**What is being asked**:
Write out each line of the records that has "computation" in it.

**Listed records**:
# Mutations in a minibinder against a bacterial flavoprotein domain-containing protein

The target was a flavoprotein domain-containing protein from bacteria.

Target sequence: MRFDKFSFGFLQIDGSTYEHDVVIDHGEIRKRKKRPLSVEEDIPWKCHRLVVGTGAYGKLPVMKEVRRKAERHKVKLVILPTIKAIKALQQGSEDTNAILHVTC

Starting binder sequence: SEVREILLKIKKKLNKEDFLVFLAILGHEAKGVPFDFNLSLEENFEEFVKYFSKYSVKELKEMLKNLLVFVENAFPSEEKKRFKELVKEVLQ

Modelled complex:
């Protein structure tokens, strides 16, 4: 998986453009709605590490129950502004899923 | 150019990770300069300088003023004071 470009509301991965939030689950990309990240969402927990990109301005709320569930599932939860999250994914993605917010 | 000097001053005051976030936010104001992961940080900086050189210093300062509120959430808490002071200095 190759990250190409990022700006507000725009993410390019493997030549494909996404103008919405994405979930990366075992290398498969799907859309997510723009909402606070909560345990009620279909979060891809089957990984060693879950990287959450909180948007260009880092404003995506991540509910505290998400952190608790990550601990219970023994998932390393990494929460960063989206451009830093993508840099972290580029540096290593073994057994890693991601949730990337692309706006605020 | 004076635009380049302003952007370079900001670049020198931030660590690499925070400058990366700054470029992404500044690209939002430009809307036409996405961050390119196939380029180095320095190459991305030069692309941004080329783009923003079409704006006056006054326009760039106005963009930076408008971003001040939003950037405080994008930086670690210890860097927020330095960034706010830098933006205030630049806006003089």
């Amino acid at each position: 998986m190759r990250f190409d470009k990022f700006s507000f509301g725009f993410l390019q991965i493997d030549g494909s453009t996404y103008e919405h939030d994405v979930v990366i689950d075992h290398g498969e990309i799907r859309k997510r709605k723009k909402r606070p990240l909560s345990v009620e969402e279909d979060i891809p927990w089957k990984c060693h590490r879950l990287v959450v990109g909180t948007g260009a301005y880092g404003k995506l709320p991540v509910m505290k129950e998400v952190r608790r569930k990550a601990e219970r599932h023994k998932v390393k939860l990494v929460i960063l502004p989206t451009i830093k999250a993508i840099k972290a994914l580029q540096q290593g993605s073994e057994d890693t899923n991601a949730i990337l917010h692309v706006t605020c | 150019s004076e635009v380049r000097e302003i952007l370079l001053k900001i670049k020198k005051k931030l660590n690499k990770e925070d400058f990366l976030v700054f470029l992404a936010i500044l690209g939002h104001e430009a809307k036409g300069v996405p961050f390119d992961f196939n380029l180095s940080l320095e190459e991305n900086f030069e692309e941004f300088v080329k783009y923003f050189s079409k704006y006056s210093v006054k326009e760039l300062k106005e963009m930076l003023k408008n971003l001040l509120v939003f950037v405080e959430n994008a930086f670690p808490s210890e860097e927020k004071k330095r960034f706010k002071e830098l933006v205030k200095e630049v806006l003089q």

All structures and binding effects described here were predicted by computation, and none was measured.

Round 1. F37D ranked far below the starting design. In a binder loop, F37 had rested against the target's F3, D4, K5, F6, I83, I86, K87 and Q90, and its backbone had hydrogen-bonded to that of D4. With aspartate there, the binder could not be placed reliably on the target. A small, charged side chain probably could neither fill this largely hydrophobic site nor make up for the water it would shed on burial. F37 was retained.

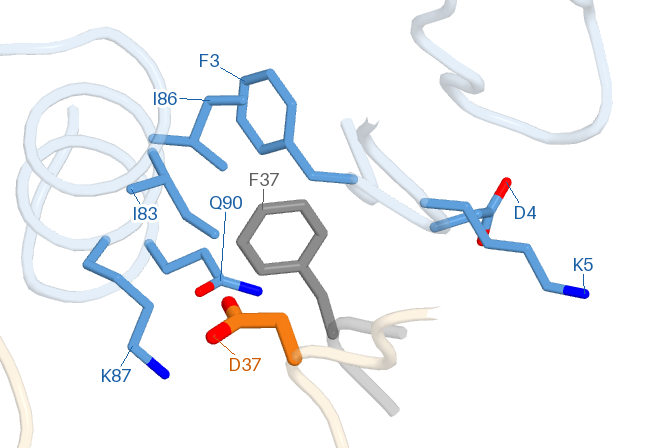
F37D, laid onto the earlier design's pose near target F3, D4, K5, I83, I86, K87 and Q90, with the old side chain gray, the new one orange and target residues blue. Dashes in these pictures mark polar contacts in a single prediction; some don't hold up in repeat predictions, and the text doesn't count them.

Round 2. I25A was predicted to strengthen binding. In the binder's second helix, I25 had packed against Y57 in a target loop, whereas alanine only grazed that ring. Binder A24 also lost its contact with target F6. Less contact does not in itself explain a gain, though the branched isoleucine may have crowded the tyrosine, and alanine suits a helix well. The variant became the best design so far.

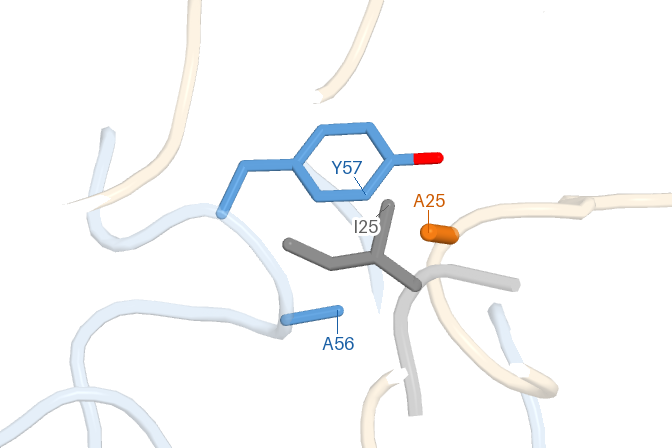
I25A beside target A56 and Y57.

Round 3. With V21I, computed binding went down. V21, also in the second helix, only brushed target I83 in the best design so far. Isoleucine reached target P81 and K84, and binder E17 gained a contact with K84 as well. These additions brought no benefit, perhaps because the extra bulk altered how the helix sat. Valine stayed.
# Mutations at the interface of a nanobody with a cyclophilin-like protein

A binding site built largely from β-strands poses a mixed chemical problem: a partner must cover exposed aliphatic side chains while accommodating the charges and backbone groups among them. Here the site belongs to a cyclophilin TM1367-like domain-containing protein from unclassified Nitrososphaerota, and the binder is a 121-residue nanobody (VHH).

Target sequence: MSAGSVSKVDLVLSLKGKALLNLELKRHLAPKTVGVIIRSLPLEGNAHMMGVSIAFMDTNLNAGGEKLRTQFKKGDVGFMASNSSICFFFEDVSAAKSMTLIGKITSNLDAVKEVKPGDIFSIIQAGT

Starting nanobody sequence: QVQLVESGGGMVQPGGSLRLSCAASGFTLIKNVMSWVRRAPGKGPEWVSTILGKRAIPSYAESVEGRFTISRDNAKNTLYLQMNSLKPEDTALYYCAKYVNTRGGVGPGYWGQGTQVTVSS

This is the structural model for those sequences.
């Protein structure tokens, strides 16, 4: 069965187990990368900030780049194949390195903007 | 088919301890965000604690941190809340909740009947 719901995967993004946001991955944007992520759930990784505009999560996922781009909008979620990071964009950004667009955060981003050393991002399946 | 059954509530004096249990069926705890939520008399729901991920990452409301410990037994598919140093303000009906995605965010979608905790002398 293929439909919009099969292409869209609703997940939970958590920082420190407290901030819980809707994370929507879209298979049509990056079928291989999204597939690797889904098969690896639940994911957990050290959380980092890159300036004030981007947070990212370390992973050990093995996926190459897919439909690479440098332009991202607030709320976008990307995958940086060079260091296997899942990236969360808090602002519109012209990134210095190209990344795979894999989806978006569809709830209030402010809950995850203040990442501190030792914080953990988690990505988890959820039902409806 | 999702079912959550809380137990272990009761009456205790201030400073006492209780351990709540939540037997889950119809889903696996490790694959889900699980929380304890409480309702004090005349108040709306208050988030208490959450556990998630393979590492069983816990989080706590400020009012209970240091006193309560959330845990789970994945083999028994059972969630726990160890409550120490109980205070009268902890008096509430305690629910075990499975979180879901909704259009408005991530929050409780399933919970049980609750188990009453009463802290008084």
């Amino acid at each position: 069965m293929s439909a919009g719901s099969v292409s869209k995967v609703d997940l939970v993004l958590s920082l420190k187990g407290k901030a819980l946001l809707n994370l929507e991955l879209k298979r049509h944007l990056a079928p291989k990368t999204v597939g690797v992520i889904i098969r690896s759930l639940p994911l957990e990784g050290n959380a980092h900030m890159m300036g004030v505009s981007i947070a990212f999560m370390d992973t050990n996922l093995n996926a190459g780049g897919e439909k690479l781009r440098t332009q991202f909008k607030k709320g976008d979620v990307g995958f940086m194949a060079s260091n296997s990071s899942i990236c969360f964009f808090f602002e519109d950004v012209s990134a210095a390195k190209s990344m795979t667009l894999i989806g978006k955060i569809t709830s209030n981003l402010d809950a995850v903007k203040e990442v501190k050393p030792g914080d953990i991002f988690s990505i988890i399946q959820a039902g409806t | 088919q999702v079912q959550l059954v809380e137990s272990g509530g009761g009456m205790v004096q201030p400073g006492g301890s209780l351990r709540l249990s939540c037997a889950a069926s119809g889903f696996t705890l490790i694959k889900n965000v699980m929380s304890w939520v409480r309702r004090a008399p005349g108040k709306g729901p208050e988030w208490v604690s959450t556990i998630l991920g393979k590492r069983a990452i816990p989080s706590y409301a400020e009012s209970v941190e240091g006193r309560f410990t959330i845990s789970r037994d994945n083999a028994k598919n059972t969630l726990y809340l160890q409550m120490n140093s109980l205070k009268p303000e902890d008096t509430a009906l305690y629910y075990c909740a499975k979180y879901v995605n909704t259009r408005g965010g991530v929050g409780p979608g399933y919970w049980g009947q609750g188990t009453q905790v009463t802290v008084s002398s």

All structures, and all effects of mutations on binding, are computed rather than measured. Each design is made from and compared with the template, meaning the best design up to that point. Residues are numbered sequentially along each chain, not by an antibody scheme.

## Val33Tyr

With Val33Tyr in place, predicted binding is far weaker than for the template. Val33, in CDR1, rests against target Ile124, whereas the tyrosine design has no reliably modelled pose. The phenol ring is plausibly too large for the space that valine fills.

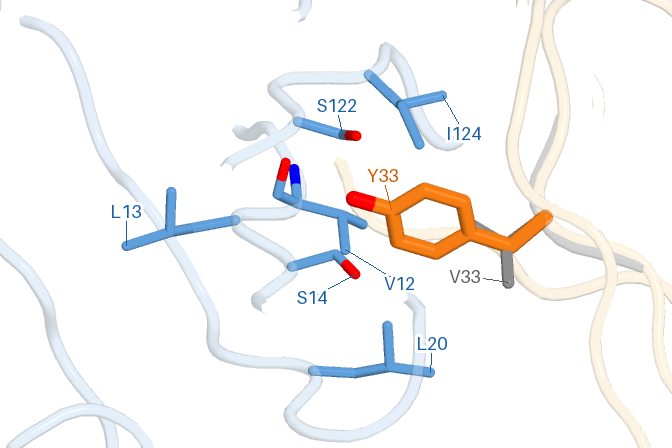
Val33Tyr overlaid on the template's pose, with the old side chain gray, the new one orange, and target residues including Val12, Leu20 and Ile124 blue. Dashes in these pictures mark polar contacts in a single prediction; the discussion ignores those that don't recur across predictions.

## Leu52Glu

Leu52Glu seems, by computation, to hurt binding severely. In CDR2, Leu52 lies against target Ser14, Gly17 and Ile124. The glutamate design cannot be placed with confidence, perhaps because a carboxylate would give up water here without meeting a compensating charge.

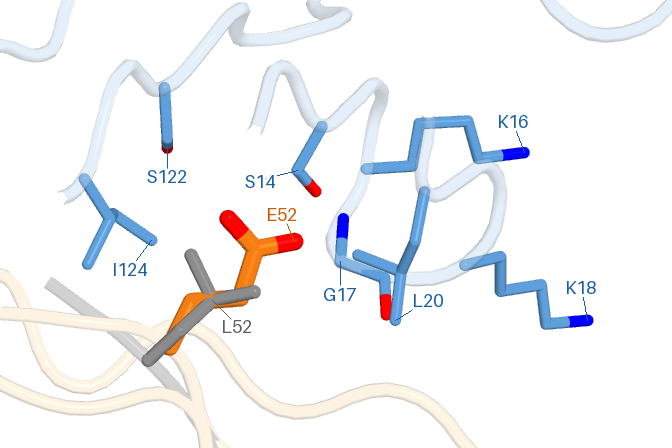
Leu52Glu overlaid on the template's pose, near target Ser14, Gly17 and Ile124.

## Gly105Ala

**Response to the task**:
All structures and binding effects described here were predicted by computation, and none was measured.
Leu52Glu seems, by computation, to hurt binding severely. In CDR2, Leu52 lies against target Ser14, Gly17 and Ile124. The glutamate design cannot be placed with confidence, perhaps because a carboxylate would give up water here without meeting a compensating charge.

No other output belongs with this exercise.